[DATA LISTING — start]
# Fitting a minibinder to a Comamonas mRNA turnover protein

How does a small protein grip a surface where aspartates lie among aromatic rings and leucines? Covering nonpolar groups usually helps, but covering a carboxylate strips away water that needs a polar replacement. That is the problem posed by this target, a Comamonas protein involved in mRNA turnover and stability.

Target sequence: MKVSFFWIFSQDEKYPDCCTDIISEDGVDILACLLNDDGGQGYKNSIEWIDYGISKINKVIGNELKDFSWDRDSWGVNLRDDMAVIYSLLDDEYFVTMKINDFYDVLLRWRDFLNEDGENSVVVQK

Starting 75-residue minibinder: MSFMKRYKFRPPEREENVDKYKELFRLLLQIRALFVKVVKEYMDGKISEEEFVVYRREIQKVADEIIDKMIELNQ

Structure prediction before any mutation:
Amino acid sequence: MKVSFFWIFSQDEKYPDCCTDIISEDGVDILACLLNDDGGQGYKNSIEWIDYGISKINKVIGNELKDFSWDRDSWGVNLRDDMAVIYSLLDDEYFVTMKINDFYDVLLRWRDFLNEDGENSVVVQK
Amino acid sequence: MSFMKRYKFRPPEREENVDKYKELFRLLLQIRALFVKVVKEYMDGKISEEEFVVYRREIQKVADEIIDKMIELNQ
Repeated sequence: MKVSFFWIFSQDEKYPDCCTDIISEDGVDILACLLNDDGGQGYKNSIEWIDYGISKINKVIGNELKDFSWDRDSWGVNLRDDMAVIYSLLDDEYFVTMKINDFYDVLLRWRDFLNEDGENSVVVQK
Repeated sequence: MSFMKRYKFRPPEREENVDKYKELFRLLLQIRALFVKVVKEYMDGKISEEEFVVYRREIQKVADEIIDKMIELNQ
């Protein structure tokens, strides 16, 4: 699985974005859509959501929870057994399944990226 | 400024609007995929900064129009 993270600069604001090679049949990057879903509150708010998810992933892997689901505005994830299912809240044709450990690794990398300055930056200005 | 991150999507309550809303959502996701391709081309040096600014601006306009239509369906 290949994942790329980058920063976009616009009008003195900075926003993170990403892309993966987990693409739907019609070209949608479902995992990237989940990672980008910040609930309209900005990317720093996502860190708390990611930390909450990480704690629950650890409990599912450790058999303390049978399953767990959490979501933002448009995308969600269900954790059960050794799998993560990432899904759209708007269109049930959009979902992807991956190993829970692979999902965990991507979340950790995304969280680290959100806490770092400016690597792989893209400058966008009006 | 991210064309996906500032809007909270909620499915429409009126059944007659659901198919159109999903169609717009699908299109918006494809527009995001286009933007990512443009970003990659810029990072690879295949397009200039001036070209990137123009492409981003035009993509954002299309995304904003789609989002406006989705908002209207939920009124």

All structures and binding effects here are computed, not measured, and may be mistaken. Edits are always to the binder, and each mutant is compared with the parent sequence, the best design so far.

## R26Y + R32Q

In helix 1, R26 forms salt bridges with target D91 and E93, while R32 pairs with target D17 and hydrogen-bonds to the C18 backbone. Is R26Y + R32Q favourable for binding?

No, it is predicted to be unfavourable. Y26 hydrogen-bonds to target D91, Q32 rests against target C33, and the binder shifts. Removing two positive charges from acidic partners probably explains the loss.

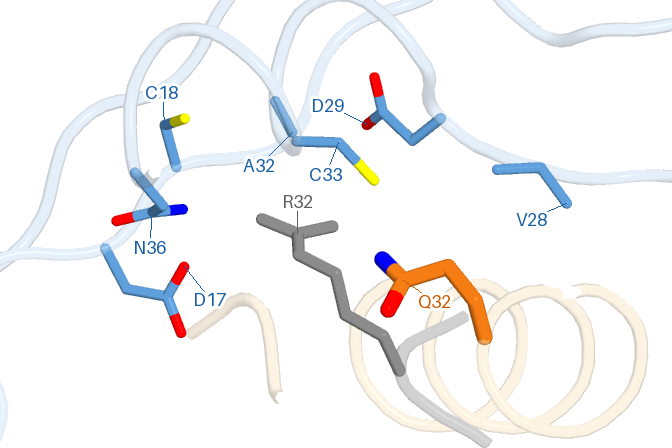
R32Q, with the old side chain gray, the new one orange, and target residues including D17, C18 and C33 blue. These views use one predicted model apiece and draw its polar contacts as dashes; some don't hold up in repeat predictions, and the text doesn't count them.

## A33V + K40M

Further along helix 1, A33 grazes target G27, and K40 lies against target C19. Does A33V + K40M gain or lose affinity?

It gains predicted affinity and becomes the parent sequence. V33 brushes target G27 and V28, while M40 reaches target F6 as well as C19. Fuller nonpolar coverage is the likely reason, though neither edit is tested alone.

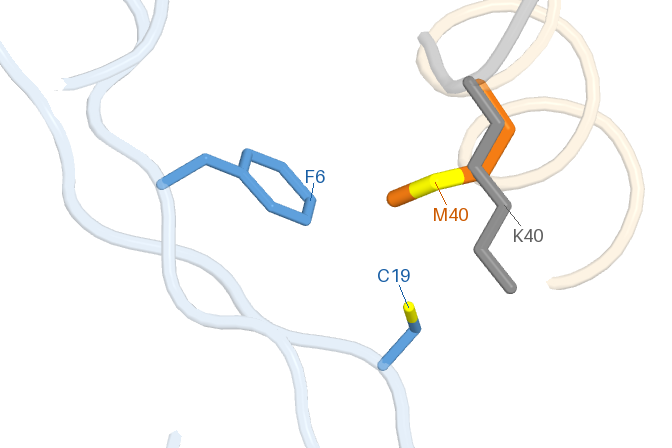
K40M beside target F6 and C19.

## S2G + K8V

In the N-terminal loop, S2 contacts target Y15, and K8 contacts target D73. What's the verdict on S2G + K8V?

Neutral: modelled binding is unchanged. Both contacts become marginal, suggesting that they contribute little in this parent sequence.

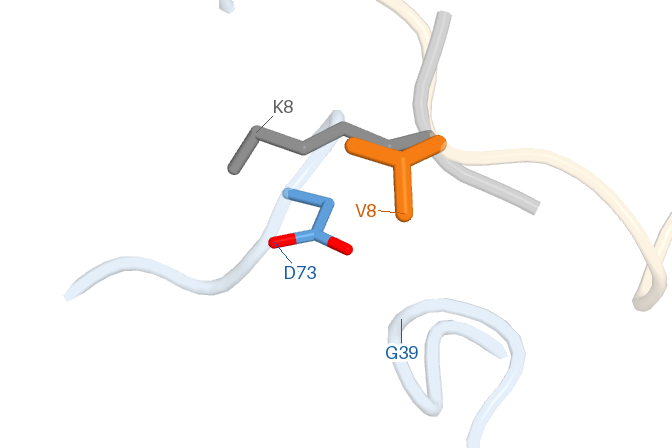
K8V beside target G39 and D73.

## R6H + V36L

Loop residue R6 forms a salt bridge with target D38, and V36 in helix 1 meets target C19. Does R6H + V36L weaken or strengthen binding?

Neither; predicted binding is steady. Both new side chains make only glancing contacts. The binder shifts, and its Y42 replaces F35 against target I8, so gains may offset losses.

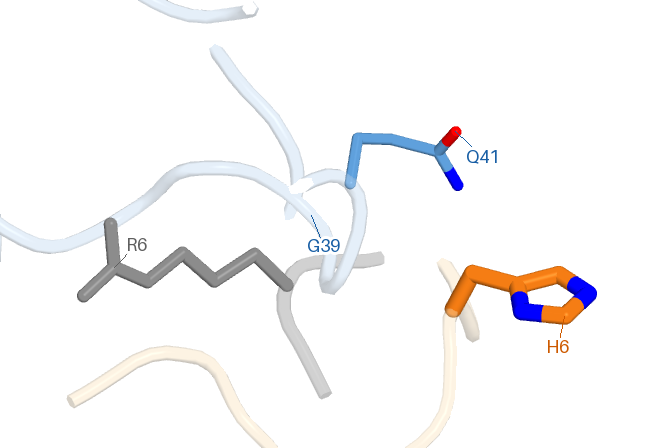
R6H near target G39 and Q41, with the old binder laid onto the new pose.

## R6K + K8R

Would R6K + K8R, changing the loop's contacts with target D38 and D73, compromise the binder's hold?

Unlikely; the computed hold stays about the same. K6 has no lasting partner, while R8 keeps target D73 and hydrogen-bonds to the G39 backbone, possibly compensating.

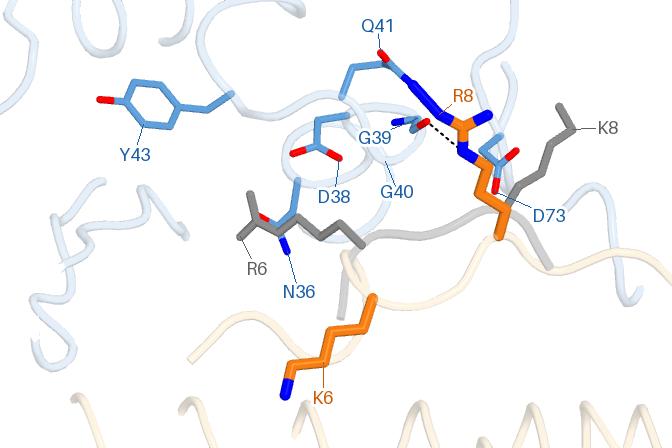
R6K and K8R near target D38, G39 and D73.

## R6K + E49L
[DATA LISTING — finish]
[DATA LISTING — start]
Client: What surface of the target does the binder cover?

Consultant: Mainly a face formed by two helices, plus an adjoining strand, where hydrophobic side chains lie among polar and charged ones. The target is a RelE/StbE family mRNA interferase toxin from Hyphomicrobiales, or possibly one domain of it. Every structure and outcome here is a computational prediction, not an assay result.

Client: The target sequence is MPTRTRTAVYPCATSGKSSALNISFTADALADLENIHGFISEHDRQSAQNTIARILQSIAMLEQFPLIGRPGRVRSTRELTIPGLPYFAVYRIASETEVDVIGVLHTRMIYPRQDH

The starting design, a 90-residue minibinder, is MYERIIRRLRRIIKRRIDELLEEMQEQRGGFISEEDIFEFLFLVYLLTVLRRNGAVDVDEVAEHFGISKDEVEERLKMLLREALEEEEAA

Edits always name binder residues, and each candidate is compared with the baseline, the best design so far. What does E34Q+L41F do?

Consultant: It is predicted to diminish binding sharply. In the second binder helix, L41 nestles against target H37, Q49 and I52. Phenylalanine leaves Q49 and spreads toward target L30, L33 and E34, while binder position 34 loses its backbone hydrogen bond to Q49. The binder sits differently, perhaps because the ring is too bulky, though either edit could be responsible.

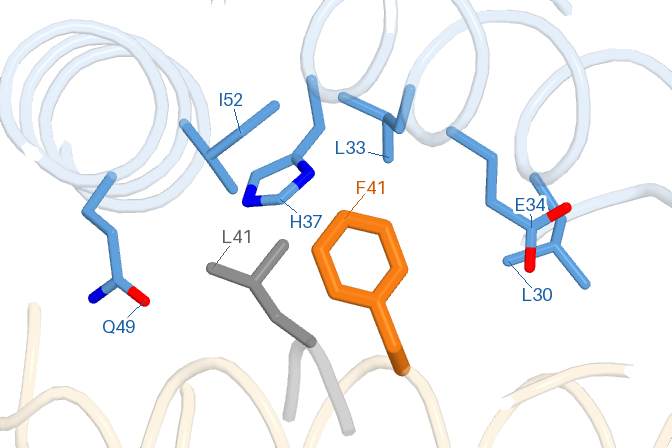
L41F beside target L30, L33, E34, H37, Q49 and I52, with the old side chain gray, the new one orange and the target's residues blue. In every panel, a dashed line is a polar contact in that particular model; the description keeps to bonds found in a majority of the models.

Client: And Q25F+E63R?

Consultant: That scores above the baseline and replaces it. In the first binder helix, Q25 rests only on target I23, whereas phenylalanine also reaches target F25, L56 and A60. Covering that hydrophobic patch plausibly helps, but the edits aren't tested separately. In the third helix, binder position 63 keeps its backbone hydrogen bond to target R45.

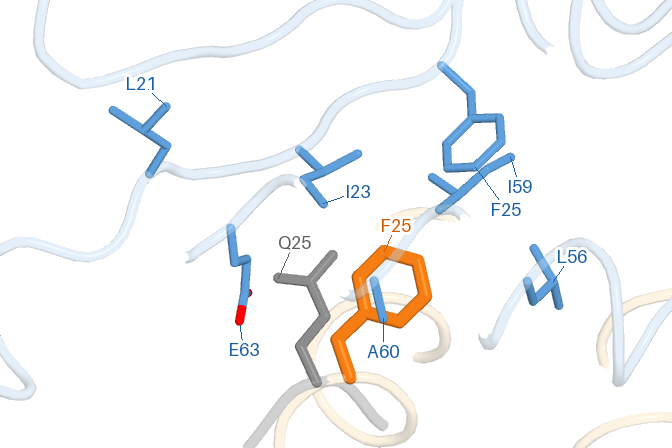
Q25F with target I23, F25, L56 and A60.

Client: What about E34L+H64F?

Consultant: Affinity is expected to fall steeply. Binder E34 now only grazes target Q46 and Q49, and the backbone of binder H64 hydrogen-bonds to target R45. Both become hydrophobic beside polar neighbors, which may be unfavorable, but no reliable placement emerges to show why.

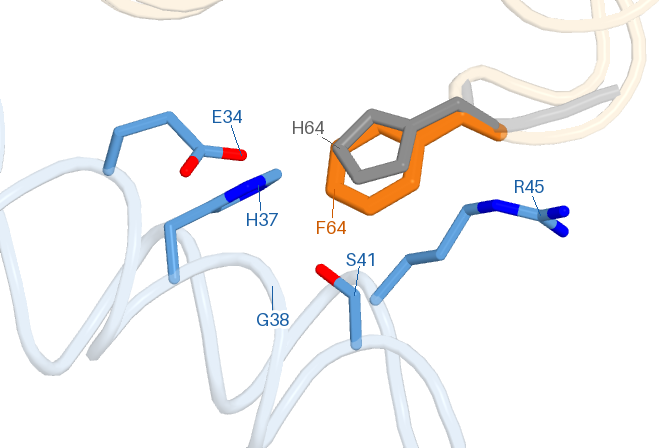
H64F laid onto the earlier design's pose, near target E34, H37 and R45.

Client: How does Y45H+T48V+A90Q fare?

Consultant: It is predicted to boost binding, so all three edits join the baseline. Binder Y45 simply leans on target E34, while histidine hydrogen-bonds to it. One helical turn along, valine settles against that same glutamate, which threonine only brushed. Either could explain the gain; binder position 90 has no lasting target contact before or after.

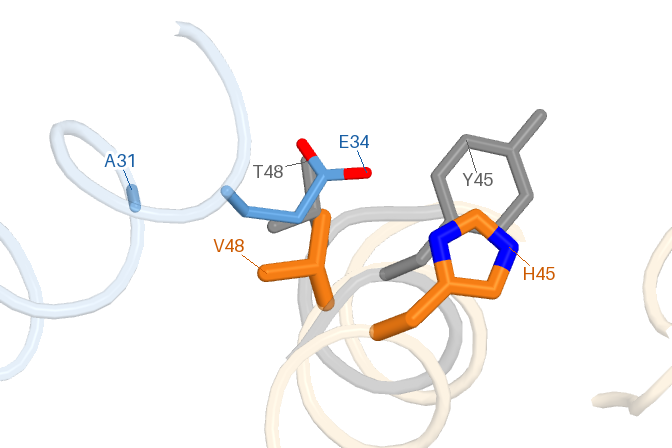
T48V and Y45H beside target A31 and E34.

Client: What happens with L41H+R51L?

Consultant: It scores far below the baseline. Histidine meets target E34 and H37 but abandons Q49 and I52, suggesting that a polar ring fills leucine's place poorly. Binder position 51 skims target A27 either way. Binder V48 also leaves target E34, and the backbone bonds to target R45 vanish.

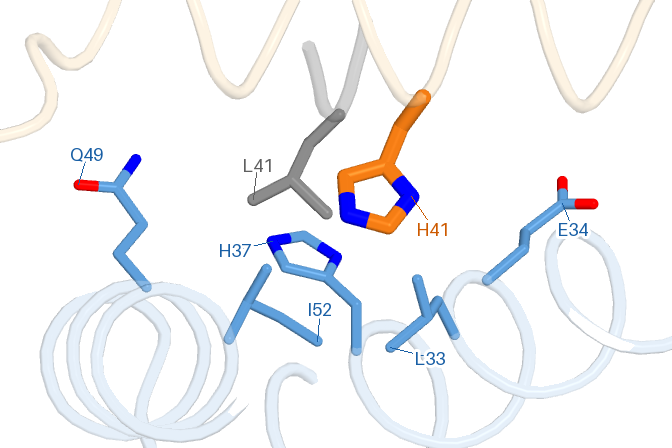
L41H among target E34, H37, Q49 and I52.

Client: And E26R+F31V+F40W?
[DATA LISTING — finish]
[DATA LISTING — start]
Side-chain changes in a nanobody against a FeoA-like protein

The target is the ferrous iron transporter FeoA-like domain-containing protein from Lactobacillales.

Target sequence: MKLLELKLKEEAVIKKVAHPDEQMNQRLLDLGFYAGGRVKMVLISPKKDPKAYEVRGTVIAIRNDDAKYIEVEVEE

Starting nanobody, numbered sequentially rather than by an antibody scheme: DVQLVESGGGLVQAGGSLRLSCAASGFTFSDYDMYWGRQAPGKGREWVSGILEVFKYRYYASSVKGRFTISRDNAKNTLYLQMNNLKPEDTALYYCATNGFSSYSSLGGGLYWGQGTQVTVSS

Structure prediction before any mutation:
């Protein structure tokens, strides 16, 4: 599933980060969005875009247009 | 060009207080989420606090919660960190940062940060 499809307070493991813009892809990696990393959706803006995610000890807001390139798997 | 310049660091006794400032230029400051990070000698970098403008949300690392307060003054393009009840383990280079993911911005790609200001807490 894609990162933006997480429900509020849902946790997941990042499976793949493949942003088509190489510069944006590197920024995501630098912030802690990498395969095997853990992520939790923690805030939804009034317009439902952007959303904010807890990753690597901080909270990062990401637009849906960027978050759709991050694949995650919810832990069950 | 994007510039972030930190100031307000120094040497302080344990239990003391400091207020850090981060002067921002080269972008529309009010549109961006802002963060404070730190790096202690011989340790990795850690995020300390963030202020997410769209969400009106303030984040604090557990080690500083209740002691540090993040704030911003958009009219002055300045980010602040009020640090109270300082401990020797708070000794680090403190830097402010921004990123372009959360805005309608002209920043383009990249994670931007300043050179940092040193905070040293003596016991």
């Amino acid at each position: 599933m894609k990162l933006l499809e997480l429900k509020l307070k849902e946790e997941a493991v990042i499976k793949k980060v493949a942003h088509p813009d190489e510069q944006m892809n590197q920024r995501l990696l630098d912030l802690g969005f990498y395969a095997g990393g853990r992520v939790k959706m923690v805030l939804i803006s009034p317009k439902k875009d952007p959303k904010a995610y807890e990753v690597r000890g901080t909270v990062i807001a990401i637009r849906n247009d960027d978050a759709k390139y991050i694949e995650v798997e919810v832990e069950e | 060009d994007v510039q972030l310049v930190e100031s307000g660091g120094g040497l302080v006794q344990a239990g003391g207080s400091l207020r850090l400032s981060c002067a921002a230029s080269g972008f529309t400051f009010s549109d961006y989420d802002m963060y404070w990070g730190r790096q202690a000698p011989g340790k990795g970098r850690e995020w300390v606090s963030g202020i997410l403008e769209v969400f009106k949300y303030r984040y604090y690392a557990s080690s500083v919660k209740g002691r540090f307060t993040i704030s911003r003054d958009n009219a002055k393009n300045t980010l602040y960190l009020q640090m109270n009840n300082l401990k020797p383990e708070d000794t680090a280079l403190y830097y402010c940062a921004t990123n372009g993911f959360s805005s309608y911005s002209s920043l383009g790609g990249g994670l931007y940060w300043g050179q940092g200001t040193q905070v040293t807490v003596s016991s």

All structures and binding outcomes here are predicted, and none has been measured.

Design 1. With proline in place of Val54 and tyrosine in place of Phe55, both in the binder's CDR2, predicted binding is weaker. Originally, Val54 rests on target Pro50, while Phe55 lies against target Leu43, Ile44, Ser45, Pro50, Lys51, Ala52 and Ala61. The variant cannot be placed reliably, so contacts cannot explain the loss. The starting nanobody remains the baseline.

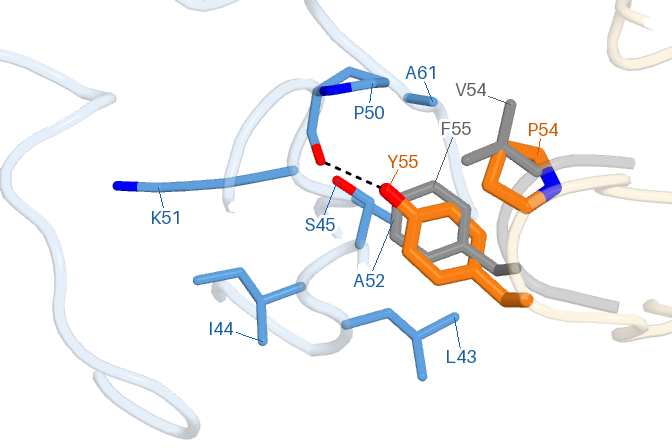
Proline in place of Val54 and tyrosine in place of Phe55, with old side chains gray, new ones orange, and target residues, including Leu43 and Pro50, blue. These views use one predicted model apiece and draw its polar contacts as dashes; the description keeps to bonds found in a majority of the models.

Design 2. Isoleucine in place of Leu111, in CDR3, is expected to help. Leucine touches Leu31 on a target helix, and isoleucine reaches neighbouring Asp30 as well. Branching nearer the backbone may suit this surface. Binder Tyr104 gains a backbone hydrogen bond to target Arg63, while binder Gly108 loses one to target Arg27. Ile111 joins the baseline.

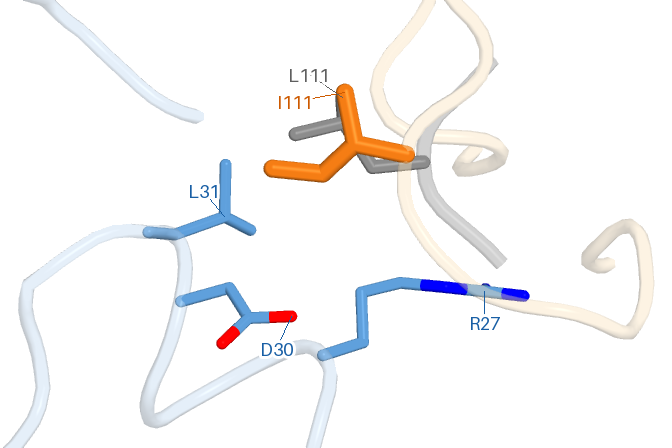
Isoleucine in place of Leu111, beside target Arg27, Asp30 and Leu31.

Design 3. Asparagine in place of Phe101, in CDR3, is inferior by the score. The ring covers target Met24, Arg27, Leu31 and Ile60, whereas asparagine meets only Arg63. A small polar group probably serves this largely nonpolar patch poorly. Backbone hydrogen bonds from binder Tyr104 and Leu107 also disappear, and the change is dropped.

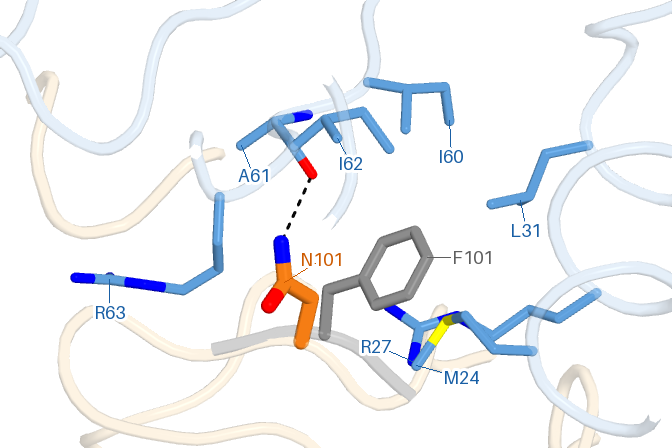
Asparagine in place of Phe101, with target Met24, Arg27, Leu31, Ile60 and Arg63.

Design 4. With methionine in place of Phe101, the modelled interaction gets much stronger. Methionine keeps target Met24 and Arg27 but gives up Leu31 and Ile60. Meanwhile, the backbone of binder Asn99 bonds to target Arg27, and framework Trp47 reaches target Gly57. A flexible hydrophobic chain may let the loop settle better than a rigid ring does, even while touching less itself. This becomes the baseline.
[DATA LISTING — finish]
**ACTIVITY**
An exact transcription is needed of the lines from the one with "All structures and binding effects" to the one with "## S2G + K8V" above, both ends included, with pictures left out.

**RESULT**
All structures and binding effects here are computed, not measured, and may be mistaken. Edits are always to the binder, and each mutant is compared with the parent sequence, the best design so far.

## R26Y + R32Q

In helix 1, R26 forms salt bridges with target D91 and E93, while R32 pairs with target D17 and hydrogen-bonds to the C18 backbone. Is R26Y + R32Q favourable for binding?

No, it is predicted to be unfavourable. Y26 hydrogen-bonds to target D91, Q32 rests against target C33, and the binder shifts. Removing two positive charges from acidic partners probably explains the loss.

R32Q, with the old side chain gray, the new one orange, and target residues including D17, C18 and C33 blue. These views use one predicted model apiece and draw its polar contacts as dashes; some don't hold up in repeat predictions, and the text doesn't count them.

## A33V + K40M

Further along helix 1, A33 grazes target G27, and K40 lies against target C19. Does A33V + K40M gain or lose affinity?

It gains predicted affinity and becomes the parent sequence. V33 brushes target G27 and V28, while M40 reaches target F6 as well as C19. Fuller nonpolar coverage is the likely reason, though neither edit is tested alone.

K40M beside target F6 and C19.

## S2G + K8V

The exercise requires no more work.